Toxicology Study Manager

Location
New York, NY, United States
Posted
Sep 22, 2021
Ref
2690049805
Discipline
Science/R&D, Toxicology
Hotbed
Pharm Country
Required Education
Bachelors Degree
Position Type
Full time
OVID Therapeutics

Ovid Therapeutics Inc. is a New York-based biopharmaceutical company using its BoldMedicine® approach to develop medicines that transform the lives of patients with rare neurological disorders. We believe these disorders represent an attractive area for drug development as the understanding of the underlying biology has grown meaningfully over the last few years and today represents a substantial opportunity medically and commercially. Based on recent scientific advances in genetics and the biological pathways of the brain, we aim to identify, discover and acquire novel compounds for the treatment of rare neurological disorders. We have built a deep knowledge of such disorders, how to treat them and how to develop the clinically meaningful endpoints required for development of a compound in these disorders. We continue to execute on our strategy to build this pipeline by discovering, in-licensing and collaborating with leading biopharmaceutical companies and academic institutions. Ovid's emerging pipeline programs include OV329, a small molecule GABA aminotransferase inhibitor for seizures associated with Tuberous Sclerosis Complex and Infantile Spasms; OV882, a short hairpin RNA therapy approach for Angelman syndrome; OV815, a genetic therapy approach for KIF1A associated neurological disorder; and other non-disclosed research targets.

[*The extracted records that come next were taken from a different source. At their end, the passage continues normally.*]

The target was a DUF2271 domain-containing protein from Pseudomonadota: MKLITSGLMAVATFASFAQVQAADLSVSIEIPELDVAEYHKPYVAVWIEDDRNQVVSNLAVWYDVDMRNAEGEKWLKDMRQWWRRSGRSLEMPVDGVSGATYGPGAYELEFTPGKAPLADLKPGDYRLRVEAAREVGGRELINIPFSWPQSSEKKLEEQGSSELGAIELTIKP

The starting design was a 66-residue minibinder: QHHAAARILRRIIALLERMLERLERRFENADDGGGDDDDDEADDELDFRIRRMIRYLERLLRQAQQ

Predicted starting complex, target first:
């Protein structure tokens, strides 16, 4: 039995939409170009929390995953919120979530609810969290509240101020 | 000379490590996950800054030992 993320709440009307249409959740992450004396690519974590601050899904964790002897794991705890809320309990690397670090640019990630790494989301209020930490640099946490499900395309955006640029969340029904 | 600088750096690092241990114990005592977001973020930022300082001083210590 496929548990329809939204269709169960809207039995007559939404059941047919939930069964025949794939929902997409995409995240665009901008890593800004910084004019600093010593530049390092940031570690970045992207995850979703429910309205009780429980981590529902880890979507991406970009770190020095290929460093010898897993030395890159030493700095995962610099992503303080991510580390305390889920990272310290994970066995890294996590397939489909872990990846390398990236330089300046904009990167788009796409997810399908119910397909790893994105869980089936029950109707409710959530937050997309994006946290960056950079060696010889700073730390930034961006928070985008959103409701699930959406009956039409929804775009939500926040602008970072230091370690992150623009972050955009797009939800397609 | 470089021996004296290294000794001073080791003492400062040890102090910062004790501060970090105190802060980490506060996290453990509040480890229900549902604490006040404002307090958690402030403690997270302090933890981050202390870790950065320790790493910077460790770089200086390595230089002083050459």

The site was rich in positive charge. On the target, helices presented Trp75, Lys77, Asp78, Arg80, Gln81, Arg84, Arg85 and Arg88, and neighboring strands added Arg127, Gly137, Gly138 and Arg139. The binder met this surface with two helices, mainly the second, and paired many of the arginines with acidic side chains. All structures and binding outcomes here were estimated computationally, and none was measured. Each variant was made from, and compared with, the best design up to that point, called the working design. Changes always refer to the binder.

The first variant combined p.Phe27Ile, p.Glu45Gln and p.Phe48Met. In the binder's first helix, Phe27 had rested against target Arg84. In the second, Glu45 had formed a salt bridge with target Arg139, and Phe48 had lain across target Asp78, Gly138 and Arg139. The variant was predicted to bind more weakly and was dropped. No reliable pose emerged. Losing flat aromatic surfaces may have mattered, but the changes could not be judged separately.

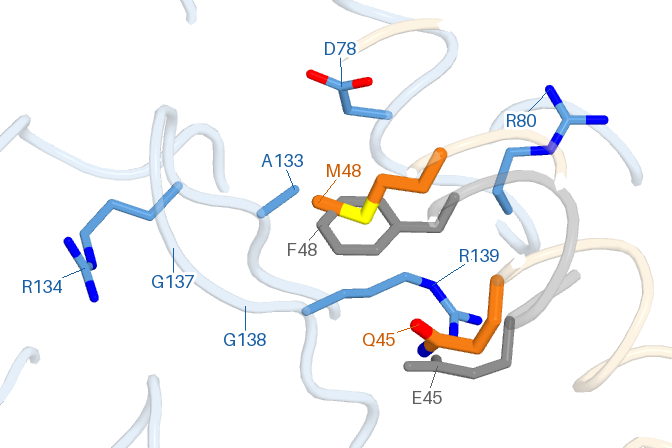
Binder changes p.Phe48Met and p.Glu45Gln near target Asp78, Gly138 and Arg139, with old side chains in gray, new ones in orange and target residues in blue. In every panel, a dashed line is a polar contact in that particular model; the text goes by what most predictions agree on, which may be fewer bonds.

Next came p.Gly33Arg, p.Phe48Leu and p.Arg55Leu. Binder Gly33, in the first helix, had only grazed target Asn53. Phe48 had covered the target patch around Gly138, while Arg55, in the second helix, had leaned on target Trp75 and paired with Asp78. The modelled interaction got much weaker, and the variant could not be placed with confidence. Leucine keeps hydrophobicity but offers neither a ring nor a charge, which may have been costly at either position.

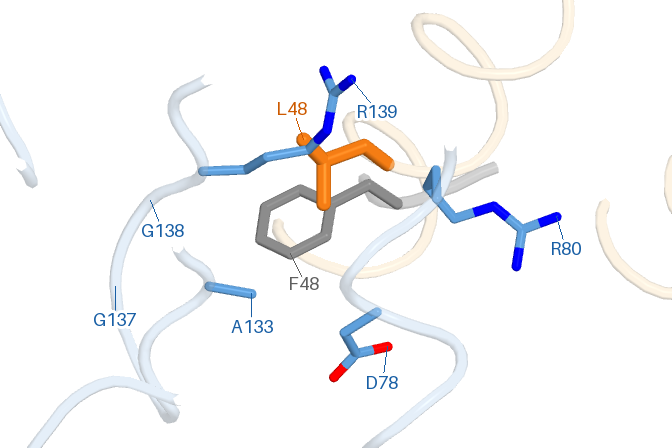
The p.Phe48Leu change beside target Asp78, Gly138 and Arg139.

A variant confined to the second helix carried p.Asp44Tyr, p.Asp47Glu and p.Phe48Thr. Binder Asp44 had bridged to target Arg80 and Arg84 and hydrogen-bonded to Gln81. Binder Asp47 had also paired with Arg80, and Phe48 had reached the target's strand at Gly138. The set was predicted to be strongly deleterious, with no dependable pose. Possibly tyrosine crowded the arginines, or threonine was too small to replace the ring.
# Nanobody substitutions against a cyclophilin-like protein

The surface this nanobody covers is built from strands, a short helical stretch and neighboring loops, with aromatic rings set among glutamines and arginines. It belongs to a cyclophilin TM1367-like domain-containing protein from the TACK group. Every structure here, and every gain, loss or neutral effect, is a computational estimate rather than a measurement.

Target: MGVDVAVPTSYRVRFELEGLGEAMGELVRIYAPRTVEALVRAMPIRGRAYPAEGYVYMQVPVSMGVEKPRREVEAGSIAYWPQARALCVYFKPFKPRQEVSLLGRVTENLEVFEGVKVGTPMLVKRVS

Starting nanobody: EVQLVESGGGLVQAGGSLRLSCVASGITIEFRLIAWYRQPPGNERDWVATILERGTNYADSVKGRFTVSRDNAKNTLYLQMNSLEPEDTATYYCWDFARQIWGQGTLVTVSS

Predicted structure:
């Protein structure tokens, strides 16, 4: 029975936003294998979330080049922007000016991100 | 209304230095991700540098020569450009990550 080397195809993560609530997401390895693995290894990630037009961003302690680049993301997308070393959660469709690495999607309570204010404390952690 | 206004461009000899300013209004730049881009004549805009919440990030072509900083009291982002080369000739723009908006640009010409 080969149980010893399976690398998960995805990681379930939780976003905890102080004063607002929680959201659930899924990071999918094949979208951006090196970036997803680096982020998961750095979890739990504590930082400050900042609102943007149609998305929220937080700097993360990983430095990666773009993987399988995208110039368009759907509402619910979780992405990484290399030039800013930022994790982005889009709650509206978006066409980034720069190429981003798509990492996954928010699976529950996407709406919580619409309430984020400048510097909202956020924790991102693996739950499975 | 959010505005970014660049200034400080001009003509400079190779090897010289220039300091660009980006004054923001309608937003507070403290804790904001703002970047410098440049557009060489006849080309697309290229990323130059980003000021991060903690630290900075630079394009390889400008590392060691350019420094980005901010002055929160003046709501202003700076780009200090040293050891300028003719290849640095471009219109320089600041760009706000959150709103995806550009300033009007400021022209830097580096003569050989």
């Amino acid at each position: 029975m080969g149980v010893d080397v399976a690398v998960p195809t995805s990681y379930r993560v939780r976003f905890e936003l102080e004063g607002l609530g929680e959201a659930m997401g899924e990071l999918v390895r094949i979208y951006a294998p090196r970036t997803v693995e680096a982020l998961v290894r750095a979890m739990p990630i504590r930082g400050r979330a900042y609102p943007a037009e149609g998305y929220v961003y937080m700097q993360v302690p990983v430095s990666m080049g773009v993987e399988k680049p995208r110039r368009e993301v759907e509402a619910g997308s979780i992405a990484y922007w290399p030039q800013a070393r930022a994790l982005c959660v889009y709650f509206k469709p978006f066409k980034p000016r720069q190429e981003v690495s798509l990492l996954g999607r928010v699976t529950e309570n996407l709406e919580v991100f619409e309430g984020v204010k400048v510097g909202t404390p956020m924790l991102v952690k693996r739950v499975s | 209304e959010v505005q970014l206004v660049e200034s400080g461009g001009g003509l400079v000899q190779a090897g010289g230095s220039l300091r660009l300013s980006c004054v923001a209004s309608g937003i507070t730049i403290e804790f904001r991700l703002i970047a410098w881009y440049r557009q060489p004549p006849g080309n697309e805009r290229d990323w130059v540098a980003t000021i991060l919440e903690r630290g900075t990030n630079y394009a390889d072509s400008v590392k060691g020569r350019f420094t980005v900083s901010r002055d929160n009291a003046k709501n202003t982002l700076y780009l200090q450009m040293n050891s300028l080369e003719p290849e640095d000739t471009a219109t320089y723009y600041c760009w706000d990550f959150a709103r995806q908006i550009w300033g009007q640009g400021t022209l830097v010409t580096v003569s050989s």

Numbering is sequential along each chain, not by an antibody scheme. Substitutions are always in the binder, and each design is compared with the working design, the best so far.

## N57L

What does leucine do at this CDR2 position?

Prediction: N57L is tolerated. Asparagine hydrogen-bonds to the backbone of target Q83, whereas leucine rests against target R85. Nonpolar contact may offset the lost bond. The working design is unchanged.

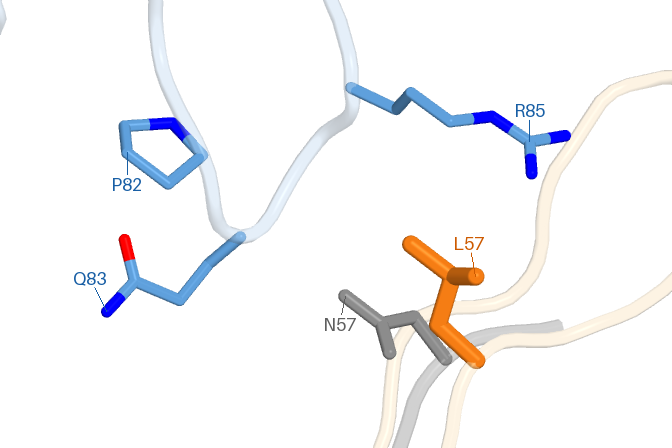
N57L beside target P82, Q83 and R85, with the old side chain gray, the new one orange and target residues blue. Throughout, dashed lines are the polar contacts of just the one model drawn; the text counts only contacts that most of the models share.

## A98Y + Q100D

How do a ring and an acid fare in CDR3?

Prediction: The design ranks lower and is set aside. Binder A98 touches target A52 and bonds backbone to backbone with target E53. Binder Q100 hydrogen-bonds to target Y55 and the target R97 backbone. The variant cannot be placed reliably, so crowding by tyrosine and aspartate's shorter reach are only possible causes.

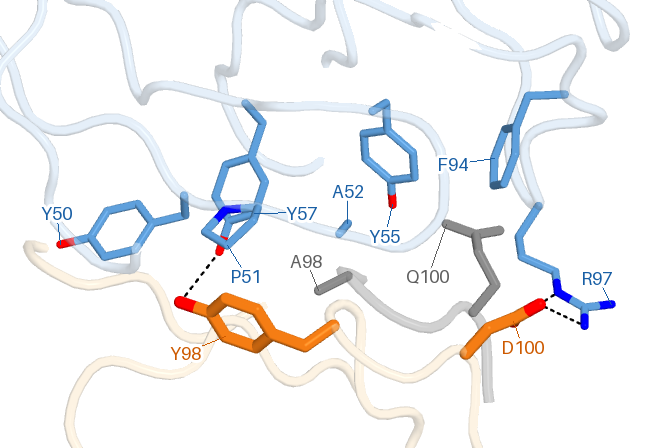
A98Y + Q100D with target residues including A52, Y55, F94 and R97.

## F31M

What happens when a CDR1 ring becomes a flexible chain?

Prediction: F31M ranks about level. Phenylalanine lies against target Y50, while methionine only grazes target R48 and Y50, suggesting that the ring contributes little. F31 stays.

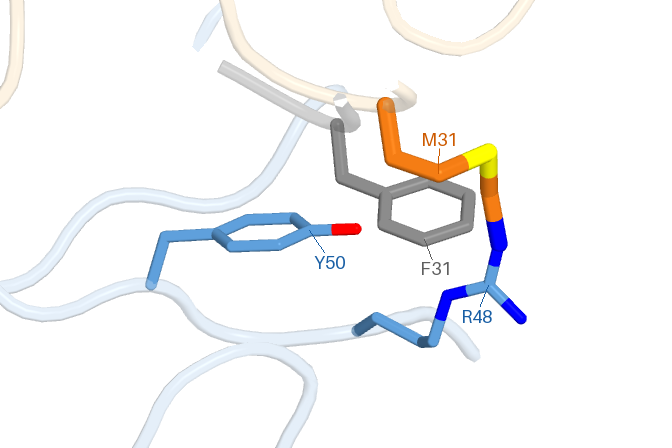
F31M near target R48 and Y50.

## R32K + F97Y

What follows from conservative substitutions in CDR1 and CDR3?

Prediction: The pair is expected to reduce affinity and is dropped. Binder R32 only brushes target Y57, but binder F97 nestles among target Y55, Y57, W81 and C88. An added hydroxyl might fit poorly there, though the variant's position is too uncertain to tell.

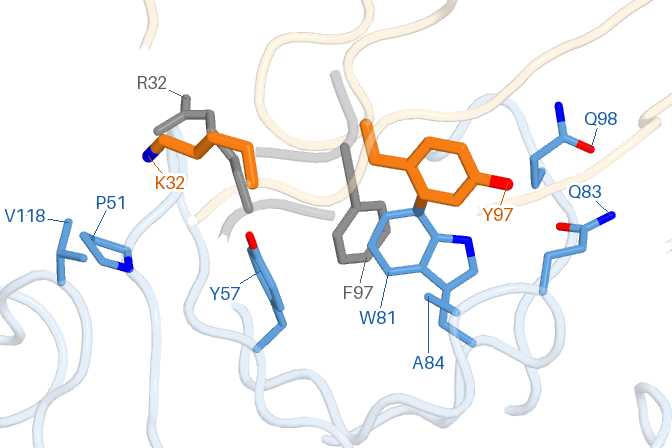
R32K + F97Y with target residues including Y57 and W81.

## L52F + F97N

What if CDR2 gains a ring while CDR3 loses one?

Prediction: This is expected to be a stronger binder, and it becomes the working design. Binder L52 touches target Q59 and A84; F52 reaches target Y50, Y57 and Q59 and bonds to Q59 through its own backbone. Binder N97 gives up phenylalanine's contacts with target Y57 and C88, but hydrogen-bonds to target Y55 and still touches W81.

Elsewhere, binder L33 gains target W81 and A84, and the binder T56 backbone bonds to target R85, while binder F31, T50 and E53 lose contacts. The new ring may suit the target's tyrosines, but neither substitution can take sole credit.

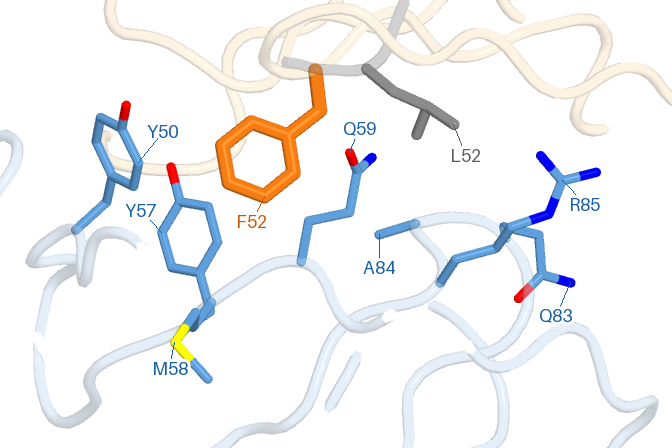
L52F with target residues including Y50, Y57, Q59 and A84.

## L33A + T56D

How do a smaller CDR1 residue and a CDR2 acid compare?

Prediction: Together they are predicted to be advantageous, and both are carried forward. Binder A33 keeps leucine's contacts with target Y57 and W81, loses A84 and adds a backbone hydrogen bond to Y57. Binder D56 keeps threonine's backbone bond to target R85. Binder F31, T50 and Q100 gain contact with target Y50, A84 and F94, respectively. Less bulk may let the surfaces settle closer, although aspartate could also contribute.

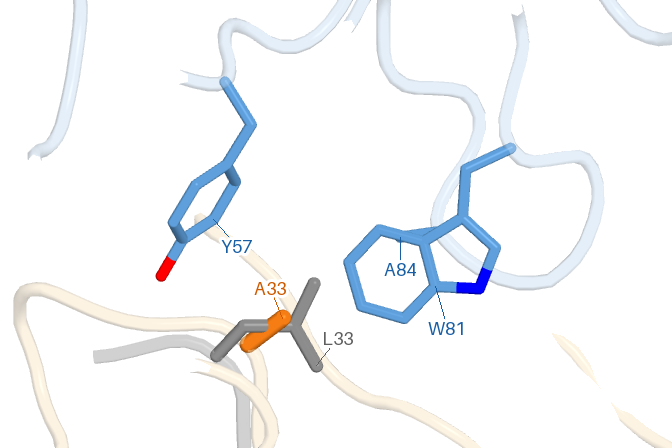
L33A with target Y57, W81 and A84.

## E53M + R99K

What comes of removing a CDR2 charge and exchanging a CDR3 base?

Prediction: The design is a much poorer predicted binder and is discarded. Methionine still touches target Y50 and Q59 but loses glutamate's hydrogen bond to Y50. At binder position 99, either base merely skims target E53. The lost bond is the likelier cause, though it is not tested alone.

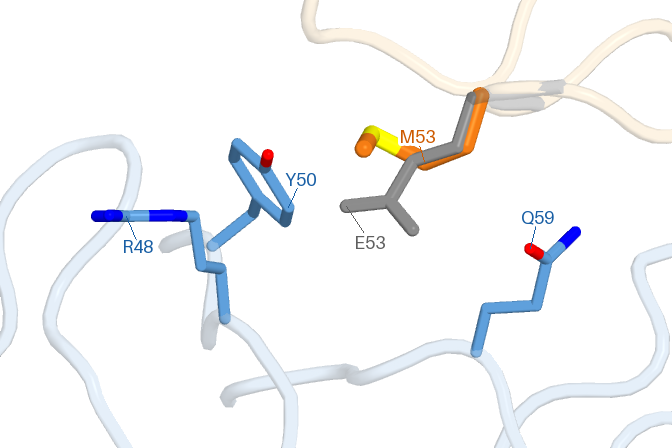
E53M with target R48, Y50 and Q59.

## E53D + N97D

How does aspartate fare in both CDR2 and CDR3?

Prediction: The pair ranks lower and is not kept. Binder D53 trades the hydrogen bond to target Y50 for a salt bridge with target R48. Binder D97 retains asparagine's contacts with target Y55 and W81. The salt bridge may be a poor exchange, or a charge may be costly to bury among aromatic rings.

For more information on Ovid, please visit www.ovidrx.com

POSITION:

Ovid Therapeutics is seeking a Nonclinical Study Manager with extensive experience in managing regulated toxicology studies to join our Nonclinical Safety Assessment group. As part of a collaborative team, this individual will be a critical player in the execution of toxicology studies supporting the clinical development of therapeutic candidates. This role will report to the Director, Nonclinical Safety Assessment. The incumbent will play a key role in initiating, managing and tracking all aspects of definitive GLP and non-GLP studies conducted at contract research laboratories (CROs). The ideal candidate has performed this function previously; however, exceptional individuals committed to pursuing a career in nonclinical safety evaluation of therapeutics are encouraged to apply.

RESPONSIBILITIES:
  • Coordinate and monitor GLP and non-GLP toxicology studies at CROs; including CRO selection, qualification, study director interactions, maintaining correspondence and study monitoring.
  • Review study protocols, data, study reports, amendments and regulatory filings for accuracy and completeness.
  • Manage study logistics; schedule, track, and monitor study progress, ensure study protocol and report(s) completed within timelines.
  • Coordinate activities among multiple departments internally and externally (e.g. CMC, QA, etc.); schedule meetings as needed.
  • Manage contracts (CDA, MSA, SOW) with CROs.
  • Assist in preparation and review of Regulatory and QA documents
  • Document and communicate study and program status and issues through monthly reports, timelines, minutes, etc..
  • Ensure regulatory compliance and maintain training/certifications.
  • Work closely with Project Managers and other team members to assure timely deliverables.


REQUIREMENTS:
  • Bachelor's degree in biology, biochemistry, toxicology or other scientific discipline.
  • Minimum 2 years of experience in a pharmaceutical/biotech/CRO setting.
  • Demonstrated understanding of GLP and regulatory requirements for the conduct of toxicology studies.
  • Experience with the design and conduct of regulated nonclinical studies.
  • Strong commitment to quality and accountability.
  • Excellent communication and interpersonal skills.
  • Capacity to complete tasks independently.
  • Strong organizational and project management skills.
  • Ability to work effectively and cooperatively in a team environment within condensed timelines.
  • Able to foster strong working relationships with both internal and external partners.


PREFERRED QUALIFICATION:
  • Masters Degree in biology, biochemistry, toxicology or other scientific discipline
  • Experience in nonclinical safety assessment for all stages of drug development.
  • Experience as a Study Manager or Study Monitor in a nonclinical safety/toxicology group or a Study Director at a CRO.